Problem requirements: In the entries below, find the lines that contain the word "Interviewer" and copy them.

Data records:
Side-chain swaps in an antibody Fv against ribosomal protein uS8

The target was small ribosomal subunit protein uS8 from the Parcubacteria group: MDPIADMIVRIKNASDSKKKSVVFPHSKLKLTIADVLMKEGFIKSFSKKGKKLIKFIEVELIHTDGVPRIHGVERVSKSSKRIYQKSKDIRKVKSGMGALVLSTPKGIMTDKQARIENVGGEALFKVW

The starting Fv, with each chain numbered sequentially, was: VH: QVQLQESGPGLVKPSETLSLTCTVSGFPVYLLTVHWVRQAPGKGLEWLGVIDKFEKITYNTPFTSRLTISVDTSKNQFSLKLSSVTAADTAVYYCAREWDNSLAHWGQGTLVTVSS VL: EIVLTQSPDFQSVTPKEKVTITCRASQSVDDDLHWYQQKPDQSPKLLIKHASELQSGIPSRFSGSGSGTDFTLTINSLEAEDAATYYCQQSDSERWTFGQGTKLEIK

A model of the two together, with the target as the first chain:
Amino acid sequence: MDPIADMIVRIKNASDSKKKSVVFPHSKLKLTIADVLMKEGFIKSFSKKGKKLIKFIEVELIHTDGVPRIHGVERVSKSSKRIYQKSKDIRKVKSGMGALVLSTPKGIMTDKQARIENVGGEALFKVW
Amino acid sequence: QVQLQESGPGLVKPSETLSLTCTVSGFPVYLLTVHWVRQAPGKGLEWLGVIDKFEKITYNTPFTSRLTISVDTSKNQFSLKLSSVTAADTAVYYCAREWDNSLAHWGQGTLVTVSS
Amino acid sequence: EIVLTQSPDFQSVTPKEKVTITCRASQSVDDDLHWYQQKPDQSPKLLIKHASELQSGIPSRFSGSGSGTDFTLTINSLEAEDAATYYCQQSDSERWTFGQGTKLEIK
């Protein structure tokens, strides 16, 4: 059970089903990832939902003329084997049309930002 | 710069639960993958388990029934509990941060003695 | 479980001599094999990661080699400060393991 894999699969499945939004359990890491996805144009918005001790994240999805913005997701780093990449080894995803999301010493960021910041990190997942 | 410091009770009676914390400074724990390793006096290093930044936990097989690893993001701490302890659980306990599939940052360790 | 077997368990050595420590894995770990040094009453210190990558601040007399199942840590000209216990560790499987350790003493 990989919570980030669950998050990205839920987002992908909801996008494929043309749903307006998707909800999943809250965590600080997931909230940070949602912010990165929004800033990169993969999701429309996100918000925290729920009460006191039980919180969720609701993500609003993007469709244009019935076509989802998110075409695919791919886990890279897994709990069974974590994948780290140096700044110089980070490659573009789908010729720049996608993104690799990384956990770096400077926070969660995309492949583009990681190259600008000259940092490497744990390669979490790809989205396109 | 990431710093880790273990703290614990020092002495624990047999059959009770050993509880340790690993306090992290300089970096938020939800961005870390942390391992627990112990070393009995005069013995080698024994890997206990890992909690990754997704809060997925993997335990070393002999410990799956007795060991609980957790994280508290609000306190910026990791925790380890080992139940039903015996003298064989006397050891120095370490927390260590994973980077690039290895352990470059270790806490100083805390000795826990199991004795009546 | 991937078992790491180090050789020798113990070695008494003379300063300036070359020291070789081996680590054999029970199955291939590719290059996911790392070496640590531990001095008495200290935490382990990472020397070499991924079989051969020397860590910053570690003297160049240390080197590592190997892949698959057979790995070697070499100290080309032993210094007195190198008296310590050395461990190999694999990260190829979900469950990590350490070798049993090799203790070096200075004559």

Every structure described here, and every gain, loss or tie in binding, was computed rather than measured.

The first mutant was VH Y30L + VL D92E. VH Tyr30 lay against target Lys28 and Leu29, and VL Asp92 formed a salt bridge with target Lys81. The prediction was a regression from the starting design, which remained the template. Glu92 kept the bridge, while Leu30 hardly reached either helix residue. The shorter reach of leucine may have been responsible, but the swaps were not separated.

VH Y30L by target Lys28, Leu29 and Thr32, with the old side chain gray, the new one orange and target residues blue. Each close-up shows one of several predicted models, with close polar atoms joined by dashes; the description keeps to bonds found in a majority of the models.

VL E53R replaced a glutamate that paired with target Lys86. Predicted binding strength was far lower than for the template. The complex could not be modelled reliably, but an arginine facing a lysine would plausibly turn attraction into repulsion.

---

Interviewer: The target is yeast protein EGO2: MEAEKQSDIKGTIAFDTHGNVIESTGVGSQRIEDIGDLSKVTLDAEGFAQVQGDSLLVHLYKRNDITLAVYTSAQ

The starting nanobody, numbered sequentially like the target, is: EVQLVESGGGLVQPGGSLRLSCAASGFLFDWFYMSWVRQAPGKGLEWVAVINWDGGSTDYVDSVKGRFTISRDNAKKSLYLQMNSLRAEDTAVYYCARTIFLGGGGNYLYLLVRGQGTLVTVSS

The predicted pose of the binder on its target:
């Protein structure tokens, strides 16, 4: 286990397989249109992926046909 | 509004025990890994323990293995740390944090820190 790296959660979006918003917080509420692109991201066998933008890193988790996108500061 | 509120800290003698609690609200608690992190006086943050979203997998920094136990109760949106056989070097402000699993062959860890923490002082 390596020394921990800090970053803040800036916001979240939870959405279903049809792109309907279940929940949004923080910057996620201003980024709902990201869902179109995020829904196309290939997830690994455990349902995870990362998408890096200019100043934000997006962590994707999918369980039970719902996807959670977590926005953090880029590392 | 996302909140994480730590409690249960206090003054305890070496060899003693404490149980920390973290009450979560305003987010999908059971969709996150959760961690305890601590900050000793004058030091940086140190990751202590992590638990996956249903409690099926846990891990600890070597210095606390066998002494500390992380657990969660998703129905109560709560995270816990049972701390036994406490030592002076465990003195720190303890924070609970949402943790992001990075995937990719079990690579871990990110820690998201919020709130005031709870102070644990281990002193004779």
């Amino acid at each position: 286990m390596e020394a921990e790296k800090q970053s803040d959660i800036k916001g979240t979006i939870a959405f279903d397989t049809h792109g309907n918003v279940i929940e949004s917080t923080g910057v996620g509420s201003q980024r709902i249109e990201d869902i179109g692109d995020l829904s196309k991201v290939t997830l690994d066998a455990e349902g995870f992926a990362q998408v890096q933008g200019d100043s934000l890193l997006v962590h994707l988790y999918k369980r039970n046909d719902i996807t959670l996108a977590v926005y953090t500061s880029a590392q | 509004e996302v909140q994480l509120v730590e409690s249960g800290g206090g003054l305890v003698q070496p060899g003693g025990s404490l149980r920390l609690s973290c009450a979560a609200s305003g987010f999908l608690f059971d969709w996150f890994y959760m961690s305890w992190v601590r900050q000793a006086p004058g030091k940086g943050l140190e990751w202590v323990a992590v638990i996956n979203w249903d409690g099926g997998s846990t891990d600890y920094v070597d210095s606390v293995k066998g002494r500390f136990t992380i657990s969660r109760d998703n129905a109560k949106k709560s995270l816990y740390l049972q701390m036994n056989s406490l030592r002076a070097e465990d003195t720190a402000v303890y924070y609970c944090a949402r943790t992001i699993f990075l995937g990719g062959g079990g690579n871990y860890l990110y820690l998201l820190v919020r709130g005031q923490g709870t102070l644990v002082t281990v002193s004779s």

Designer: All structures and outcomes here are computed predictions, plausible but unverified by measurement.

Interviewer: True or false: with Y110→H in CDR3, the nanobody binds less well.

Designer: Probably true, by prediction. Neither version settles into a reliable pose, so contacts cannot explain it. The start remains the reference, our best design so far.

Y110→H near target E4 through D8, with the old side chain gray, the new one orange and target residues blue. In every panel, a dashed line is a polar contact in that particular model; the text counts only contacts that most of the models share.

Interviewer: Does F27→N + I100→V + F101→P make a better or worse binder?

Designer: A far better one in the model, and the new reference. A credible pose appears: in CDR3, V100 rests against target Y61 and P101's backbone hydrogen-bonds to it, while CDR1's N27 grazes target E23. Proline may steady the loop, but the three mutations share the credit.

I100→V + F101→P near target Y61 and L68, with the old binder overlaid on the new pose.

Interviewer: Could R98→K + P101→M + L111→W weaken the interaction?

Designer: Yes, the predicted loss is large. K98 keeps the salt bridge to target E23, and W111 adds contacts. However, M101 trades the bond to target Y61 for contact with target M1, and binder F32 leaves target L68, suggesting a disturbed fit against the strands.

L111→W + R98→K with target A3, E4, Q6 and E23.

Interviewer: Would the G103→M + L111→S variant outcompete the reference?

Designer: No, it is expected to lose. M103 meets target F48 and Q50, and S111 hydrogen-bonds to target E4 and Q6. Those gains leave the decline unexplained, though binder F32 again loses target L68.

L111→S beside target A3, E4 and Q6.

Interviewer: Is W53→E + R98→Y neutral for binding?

* * *

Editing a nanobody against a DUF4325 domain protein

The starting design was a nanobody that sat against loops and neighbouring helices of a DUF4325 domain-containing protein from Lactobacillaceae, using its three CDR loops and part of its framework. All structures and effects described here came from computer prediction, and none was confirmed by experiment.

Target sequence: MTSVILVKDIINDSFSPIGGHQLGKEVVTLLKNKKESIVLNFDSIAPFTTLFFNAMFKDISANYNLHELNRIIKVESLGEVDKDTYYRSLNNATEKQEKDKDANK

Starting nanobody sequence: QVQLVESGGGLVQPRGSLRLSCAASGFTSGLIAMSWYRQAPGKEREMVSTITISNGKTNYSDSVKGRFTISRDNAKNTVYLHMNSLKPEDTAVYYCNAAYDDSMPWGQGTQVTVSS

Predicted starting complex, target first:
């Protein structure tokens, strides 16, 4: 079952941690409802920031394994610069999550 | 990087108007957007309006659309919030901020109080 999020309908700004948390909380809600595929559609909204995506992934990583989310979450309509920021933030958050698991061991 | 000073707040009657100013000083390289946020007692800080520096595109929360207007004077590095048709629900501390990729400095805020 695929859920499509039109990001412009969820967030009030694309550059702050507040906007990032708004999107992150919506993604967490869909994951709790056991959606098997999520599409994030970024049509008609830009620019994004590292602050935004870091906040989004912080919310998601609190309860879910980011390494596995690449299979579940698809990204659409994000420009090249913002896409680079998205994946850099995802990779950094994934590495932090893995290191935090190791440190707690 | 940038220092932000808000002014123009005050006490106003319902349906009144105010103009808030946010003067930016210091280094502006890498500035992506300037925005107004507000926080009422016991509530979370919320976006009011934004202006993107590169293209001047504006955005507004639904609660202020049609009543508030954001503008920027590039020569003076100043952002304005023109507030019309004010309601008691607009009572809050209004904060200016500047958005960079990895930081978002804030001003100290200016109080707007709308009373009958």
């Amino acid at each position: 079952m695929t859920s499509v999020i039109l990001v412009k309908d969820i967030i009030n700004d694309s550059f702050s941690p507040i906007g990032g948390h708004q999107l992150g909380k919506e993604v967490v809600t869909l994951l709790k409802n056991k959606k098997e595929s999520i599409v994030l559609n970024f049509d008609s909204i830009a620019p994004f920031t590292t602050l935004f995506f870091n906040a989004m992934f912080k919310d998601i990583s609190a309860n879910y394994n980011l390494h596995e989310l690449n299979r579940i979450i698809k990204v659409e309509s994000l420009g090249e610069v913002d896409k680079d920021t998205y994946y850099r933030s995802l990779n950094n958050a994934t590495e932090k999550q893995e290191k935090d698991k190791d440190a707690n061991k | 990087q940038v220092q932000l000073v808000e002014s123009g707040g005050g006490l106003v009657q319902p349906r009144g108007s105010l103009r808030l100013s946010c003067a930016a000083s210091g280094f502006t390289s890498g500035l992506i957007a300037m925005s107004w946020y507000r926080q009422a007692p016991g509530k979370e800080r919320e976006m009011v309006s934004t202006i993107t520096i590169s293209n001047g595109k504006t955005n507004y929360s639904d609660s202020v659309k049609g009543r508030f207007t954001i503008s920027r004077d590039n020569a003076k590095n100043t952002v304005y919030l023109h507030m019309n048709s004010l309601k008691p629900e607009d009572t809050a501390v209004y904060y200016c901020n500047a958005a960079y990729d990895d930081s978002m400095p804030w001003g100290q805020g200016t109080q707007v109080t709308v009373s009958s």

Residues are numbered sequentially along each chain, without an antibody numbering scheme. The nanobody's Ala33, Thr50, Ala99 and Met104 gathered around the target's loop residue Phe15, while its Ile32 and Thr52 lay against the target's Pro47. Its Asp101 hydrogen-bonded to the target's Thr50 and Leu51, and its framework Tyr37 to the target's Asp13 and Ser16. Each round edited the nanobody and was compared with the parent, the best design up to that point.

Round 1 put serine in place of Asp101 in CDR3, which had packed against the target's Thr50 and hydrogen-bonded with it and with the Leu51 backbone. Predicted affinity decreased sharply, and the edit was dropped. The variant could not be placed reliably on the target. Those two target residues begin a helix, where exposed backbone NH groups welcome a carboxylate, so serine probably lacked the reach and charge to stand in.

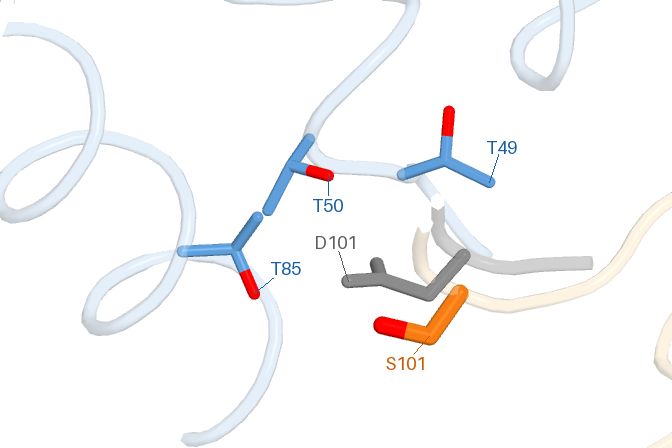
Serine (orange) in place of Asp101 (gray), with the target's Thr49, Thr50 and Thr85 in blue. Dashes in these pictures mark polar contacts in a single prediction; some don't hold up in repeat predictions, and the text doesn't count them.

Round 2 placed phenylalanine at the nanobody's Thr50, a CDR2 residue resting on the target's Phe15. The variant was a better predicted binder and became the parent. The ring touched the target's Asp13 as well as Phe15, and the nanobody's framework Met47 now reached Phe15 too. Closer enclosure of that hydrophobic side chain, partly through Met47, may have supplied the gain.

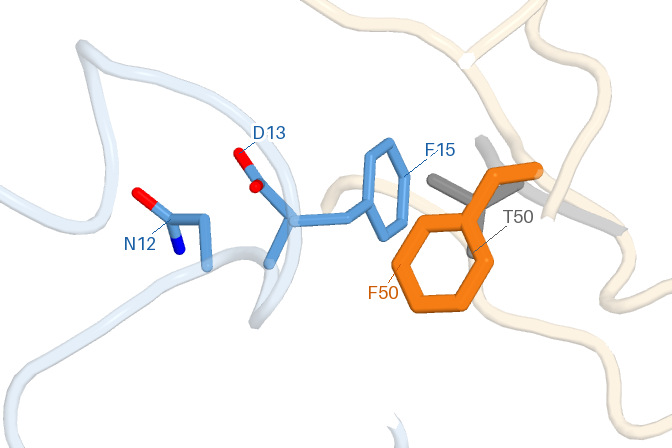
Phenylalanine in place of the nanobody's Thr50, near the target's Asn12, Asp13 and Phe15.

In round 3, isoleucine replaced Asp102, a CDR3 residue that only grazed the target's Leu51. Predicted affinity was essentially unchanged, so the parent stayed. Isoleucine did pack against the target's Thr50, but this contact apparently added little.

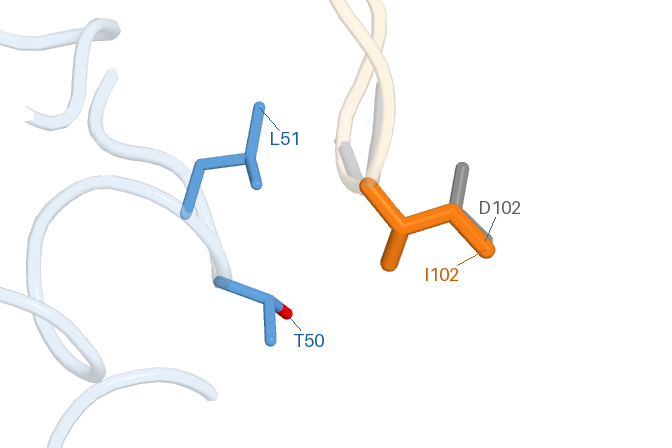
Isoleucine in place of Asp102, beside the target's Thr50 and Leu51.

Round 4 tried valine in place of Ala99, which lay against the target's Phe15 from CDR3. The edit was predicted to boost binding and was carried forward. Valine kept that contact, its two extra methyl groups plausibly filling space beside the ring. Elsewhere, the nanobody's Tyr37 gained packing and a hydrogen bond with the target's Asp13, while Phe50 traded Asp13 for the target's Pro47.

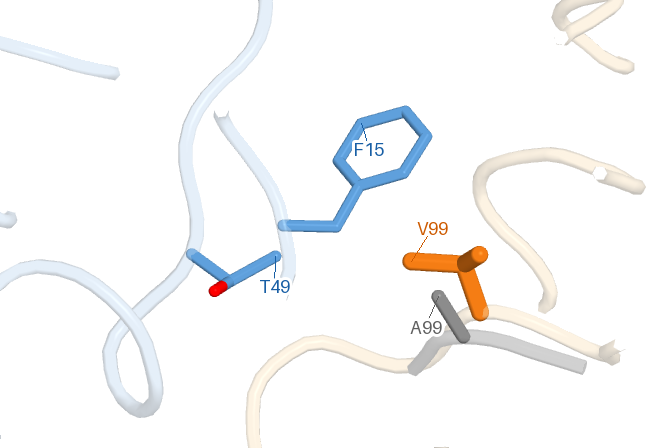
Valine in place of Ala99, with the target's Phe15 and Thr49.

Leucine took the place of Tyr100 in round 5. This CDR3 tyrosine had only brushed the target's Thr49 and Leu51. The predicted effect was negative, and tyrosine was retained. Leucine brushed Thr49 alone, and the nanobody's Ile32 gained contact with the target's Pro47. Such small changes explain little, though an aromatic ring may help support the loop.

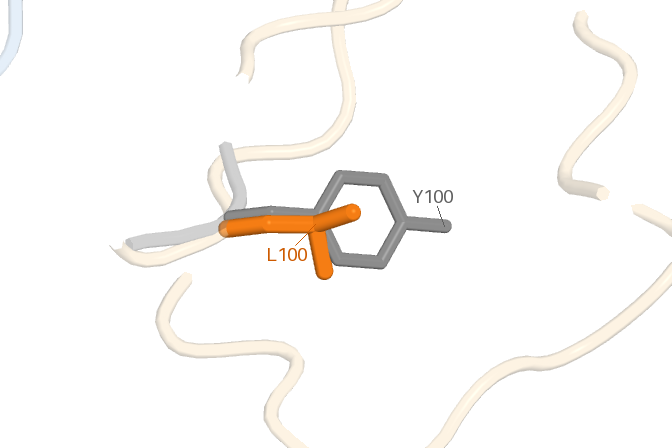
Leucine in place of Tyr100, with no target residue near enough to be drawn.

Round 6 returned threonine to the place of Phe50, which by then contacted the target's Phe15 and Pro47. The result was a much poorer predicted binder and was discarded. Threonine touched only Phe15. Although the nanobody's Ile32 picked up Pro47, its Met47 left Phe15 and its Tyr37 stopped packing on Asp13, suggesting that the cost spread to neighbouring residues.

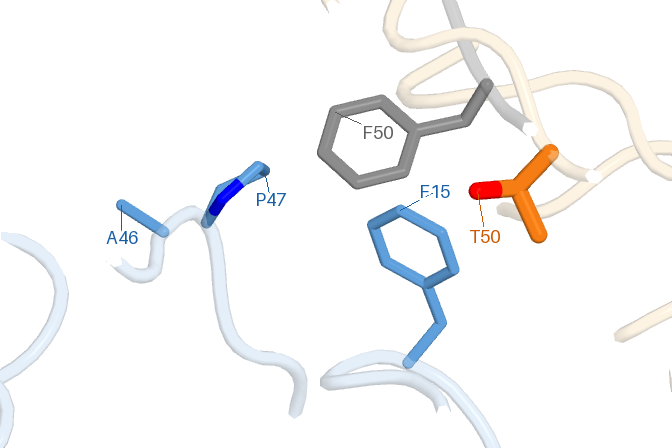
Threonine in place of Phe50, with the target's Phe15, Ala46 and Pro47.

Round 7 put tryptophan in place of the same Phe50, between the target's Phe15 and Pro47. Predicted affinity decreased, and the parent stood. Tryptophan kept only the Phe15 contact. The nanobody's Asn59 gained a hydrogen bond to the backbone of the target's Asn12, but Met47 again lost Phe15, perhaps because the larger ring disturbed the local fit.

Answer below:
Interviewer: The target is yeast protein EGO2: MEAEKQSDIKGTIAFDTHGNVIESTGVGSQRIEDIGDLSKVTLDAEGFAQVQGDSLLVHLYKRNDITLAVYTSAQ
Interviewer: True or false: with Y110→H in CDR3, the nanobody binds less well.
Interviewer: Does F27→N + I100→V + F101→P make a better or worse binder?
Interviewer: Could R98→K + P101→M + L111→W weaken the interaction?
Interviewer: Would the G103→M + L111→S variant outcompete the reference?
Interviewer: Is W53→E + R98→Y neutral for binding?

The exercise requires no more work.